=== Data to use ===

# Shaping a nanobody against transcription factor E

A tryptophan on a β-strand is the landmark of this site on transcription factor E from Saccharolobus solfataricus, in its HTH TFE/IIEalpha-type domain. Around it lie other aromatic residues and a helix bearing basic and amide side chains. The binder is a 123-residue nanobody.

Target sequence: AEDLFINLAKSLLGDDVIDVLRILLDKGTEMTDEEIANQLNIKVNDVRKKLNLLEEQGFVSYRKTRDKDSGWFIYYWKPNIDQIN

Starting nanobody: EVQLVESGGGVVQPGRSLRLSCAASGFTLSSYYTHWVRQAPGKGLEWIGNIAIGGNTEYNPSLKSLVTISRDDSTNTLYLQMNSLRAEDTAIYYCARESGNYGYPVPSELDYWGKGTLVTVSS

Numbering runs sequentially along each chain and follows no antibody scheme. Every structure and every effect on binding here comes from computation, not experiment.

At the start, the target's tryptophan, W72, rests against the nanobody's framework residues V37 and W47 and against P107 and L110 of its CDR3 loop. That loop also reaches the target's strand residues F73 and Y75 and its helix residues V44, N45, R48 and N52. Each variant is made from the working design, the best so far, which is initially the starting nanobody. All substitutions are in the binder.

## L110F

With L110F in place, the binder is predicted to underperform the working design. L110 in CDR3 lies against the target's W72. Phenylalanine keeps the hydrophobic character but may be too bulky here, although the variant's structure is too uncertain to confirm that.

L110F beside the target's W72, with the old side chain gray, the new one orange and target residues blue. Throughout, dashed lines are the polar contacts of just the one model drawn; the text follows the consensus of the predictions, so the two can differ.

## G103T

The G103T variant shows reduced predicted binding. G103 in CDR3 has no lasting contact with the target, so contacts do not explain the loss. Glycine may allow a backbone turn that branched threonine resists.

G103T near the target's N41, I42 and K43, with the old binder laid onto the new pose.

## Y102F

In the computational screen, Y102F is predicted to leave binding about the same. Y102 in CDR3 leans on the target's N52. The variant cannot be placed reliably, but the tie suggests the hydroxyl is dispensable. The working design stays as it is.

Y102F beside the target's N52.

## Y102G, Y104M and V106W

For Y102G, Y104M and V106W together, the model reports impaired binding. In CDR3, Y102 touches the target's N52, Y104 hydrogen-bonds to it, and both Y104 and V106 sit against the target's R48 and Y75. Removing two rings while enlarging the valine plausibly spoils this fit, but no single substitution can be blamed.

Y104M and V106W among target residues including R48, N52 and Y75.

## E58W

===

Check the data for the word "transcription" and pull out the lines that have it.

# Shaping a nanobody against transcription factor E
A tryptophan on a β-strand is the landmark of this site on transcription factor E from Saccharolobus solfataricus, in its HTH TFE/IIEalpha-type domain. Around it lie other aromatic residues and a helix bearing basic and amide side chains. The binder is a 123-residue nanobody.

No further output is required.